这两个天然系的家伙凑到一起,对别人是什么效果不好说,但至少对鹫匠锻治的耐心和脾气,已然成为了一种修行。
他今天没有当场给那几个败坏白鸟泽名声的臭小子,左右开工、哐哐扇几个耳光,都是这几年被迫修行出来的善果了。

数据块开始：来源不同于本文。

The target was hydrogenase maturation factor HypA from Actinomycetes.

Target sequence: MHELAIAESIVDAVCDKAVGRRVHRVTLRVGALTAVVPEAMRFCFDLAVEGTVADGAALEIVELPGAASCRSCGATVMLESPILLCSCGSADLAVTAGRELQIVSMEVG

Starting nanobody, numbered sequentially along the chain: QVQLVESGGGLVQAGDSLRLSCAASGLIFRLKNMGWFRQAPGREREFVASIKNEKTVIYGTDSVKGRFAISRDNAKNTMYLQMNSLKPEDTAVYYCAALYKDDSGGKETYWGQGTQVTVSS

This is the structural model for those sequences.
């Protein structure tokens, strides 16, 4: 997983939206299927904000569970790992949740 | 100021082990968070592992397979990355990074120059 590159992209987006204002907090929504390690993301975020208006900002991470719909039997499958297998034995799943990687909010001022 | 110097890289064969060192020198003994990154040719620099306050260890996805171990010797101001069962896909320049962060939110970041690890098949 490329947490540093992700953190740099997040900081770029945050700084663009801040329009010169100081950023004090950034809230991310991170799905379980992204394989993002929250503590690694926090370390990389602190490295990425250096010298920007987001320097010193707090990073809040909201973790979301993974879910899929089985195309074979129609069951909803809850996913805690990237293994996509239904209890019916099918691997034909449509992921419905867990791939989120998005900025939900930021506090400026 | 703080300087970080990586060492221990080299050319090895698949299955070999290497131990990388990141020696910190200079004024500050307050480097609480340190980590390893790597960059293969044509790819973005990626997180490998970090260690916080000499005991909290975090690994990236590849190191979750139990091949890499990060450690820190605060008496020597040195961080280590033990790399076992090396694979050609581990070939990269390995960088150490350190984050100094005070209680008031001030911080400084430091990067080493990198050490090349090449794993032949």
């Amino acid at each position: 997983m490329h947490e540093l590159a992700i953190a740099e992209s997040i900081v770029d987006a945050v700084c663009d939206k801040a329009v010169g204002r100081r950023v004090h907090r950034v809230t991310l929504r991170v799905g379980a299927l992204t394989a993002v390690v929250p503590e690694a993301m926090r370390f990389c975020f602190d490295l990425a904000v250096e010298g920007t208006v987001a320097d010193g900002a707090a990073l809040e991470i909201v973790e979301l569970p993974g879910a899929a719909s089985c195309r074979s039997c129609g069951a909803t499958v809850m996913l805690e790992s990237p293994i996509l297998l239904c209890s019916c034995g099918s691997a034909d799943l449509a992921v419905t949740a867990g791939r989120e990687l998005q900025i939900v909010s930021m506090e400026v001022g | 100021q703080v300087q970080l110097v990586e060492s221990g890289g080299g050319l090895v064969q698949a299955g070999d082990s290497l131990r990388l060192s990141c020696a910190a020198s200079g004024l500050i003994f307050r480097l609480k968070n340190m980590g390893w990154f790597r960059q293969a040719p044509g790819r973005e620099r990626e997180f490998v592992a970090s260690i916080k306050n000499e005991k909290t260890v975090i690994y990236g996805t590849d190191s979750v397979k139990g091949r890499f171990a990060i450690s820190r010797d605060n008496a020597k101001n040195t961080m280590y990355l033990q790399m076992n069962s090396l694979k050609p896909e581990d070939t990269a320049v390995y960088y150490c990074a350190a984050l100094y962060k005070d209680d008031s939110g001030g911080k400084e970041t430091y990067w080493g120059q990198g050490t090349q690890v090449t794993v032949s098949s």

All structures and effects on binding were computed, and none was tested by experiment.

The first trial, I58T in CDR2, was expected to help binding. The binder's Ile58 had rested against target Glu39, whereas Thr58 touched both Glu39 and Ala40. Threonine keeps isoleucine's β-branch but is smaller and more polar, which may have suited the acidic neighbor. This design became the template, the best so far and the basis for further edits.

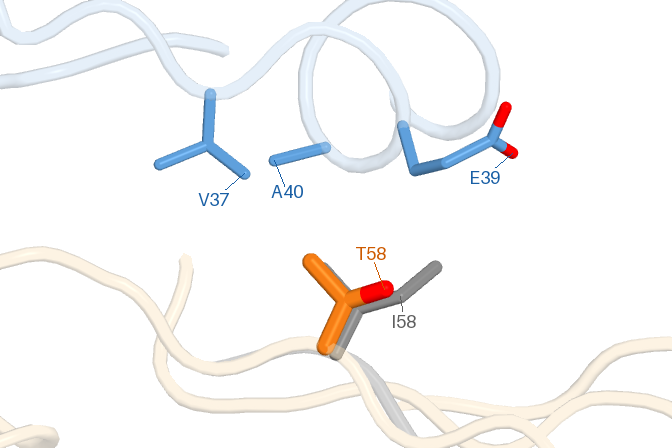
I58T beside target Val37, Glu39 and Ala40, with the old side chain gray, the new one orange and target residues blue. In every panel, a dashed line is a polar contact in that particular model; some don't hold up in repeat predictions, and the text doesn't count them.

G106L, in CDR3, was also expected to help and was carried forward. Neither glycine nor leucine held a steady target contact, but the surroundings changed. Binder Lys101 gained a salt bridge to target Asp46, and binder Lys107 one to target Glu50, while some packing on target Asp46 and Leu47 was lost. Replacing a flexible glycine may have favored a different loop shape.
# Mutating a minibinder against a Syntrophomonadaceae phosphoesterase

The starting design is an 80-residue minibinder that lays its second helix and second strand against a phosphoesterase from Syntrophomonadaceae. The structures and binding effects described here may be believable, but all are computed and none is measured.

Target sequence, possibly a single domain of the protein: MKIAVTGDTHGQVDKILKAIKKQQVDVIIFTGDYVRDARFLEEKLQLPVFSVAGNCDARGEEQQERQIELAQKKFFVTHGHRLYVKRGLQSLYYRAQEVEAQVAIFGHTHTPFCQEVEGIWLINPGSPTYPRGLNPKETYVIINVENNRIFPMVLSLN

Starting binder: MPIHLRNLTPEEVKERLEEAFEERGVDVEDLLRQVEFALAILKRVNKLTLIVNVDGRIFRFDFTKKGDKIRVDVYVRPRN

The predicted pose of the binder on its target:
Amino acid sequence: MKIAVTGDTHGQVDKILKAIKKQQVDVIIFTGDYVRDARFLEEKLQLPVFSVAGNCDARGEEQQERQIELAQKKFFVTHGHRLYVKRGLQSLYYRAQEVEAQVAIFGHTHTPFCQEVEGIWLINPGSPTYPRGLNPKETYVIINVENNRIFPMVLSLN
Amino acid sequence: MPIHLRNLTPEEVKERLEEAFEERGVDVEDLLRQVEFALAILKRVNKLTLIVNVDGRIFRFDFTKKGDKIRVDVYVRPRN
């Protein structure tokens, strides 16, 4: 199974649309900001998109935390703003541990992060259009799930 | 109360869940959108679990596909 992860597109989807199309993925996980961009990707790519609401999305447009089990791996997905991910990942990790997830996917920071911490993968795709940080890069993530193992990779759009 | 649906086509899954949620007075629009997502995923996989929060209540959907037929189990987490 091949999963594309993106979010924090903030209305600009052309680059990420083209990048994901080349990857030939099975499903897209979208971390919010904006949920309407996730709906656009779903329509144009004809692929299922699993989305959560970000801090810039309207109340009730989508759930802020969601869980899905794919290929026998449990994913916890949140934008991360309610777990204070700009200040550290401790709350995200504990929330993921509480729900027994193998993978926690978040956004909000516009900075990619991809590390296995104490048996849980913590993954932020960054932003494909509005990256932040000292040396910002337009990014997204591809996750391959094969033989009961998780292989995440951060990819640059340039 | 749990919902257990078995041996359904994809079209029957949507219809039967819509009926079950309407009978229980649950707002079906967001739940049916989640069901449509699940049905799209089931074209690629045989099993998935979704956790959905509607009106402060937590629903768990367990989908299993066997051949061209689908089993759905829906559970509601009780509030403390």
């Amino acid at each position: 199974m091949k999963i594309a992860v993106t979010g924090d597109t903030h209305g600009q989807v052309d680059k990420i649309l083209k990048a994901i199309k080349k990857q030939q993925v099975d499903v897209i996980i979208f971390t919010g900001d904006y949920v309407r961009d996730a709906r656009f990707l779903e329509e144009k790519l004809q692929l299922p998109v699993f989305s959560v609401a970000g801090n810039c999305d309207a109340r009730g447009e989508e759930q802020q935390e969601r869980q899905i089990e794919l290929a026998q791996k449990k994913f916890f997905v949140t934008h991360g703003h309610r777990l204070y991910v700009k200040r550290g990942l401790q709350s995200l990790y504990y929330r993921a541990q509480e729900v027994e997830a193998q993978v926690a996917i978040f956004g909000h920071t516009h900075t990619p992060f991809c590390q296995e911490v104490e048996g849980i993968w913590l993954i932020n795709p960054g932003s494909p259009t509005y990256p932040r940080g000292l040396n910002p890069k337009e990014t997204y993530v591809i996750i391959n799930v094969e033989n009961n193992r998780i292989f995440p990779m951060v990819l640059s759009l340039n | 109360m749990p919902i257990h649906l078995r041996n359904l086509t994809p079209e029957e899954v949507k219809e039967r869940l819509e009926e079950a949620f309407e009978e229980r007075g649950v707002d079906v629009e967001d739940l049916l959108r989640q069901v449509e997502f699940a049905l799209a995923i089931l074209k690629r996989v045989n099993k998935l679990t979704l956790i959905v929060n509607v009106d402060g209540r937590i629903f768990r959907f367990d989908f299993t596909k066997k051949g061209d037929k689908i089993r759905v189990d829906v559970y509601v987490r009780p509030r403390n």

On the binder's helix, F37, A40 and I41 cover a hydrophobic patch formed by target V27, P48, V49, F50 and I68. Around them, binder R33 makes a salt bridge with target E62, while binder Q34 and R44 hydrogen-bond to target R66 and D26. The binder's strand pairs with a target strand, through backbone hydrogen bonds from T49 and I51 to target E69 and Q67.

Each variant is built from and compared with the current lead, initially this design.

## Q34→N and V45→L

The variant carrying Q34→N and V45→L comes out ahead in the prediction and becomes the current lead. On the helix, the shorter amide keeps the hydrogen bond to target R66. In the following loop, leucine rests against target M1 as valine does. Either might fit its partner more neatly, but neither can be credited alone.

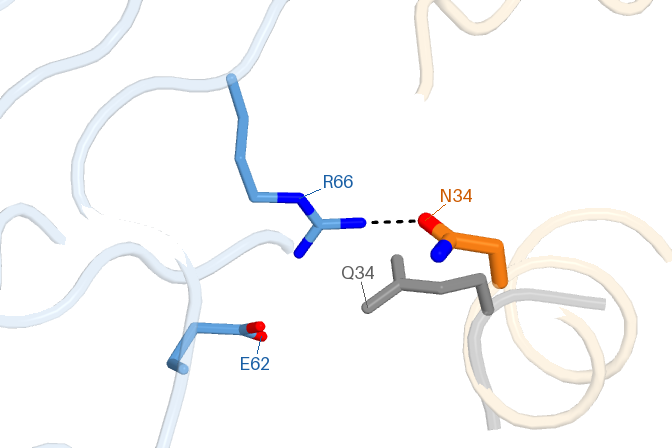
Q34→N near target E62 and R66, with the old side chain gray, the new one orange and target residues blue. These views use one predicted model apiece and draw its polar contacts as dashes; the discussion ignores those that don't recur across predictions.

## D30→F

不过,嘴上说“腿没断就自己走路”的鹫匠锻治,在吃完庆功宴之后,还是心软了一回。
他光明正大地公车私用,在率队回白鸟泽前,让司机稍微绕了一小段路,先把黑子静也丢去新干线的车站。
又是一个半小时的路程。
周日下午,刚好雨森也没有安排训练,黑尾铁朗和孤爪研磨便负责来车站接人。
背包被小黑拿走,取而代之的,是研磨带过来的、热乎乎的奶茶。
黑子静也捧在掌心里暖手,一边叽叽喳喳地描述,她这两天在宫城县代表预选赛里,看到的有趣的选手。
“果然,宫城县代表还是白鸟泽啊。”
黑尾铁朗并不意外。
事实上,白鸟泽已经是连续第三年闯入全国大赛的舞台了,而且实力强劲,基本每次都能至少拿到八强的席位。